Wednesday, July 14, 2010

Odds and ends

  • Herald: A Cuban rafter is rescued after 25 days at sea; he was drifting 51 miles south of Marathon Key.

  • El Mundo on the impact of the announced prisoner releases on the Damas de Blanco.

  • Rep. Bill Delahunt reminds the Washington Post that when it argued in an editorial for maintaining Cuba travel restrictions, it invoked the name of Guillermo Farinas and others who favor ending the restrictions.

  • Reuters: The Salvadoran nabbed in Venezuela in connection with the 1997 hotel bombings in Cuba was handed over to Cuba.
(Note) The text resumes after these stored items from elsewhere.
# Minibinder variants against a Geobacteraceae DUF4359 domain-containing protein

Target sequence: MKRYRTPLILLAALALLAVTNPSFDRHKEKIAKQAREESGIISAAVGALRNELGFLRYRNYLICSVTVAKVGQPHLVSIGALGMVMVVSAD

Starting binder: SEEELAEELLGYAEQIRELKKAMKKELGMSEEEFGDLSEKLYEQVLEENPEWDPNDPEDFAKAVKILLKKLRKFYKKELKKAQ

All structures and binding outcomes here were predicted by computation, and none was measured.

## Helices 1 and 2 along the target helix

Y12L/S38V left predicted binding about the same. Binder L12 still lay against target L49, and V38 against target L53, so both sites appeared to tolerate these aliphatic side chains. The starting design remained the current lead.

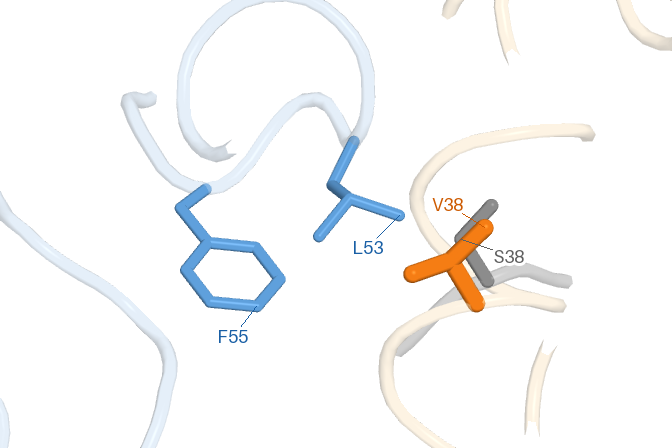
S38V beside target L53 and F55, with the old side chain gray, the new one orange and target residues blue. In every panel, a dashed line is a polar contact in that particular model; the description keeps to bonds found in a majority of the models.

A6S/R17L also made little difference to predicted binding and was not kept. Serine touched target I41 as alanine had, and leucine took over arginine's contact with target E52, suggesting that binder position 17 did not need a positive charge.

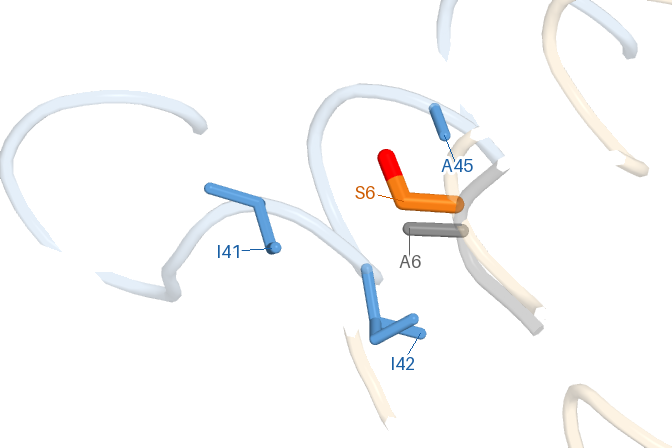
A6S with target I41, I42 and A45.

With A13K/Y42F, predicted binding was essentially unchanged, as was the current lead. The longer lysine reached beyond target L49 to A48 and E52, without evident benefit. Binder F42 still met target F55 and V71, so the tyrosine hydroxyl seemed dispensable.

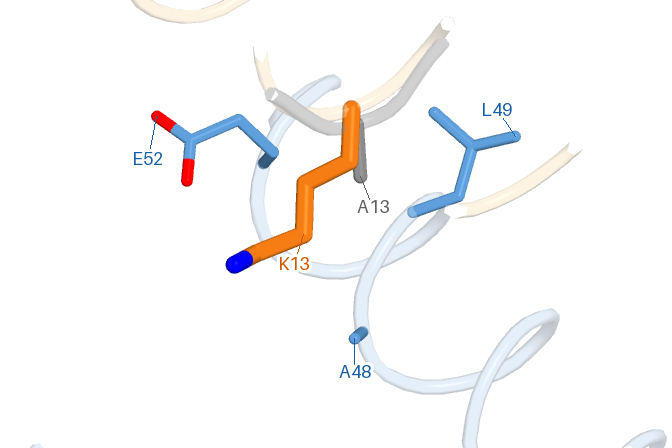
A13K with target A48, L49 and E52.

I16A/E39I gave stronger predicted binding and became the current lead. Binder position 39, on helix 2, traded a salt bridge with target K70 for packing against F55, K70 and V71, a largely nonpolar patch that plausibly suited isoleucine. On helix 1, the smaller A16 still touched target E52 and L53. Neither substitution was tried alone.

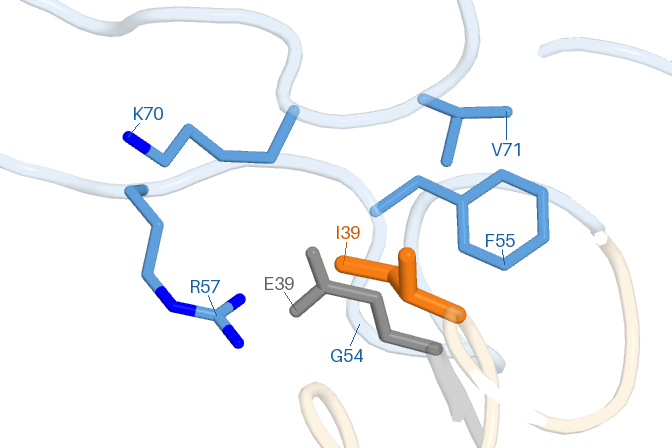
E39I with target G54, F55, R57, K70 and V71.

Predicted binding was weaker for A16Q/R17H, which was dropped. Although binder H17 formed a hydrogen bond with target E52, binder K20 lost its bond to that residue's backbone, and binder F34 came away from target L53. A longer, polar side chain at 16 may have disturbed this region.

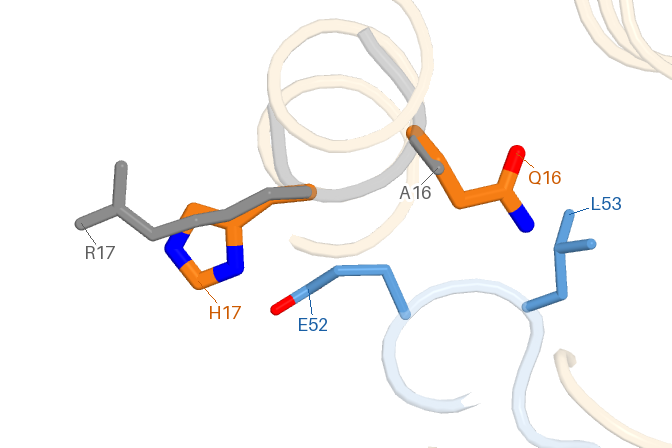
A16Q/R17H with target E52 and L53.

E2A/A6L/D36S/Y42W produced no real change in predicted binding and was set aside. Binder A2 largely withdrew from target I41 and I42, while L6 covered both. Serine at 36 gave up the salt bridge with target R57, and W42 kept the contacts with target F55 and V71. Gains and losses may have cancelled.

  • McClatchy: Confessed Cuban spies Walter and Gwendolyn Myers want to be jailed near each other, and far from Florida.

  • FT’s Latin America editor sees Cuba sending a market signal: that Venezuela is an “underperforming” asset.

  • Washington Post: The Skakespeare folio saga – England to Cuba to Washington’s Folger Library – ends in British court with a conviction on charges of handling stolen goods. More here.

  • From Brett Sokol at Slate: While the Russian spy story is still fresh, a review of shortwave radio “numbers stations” that intelligence services, including Cuba’s, use to communicate with their agents.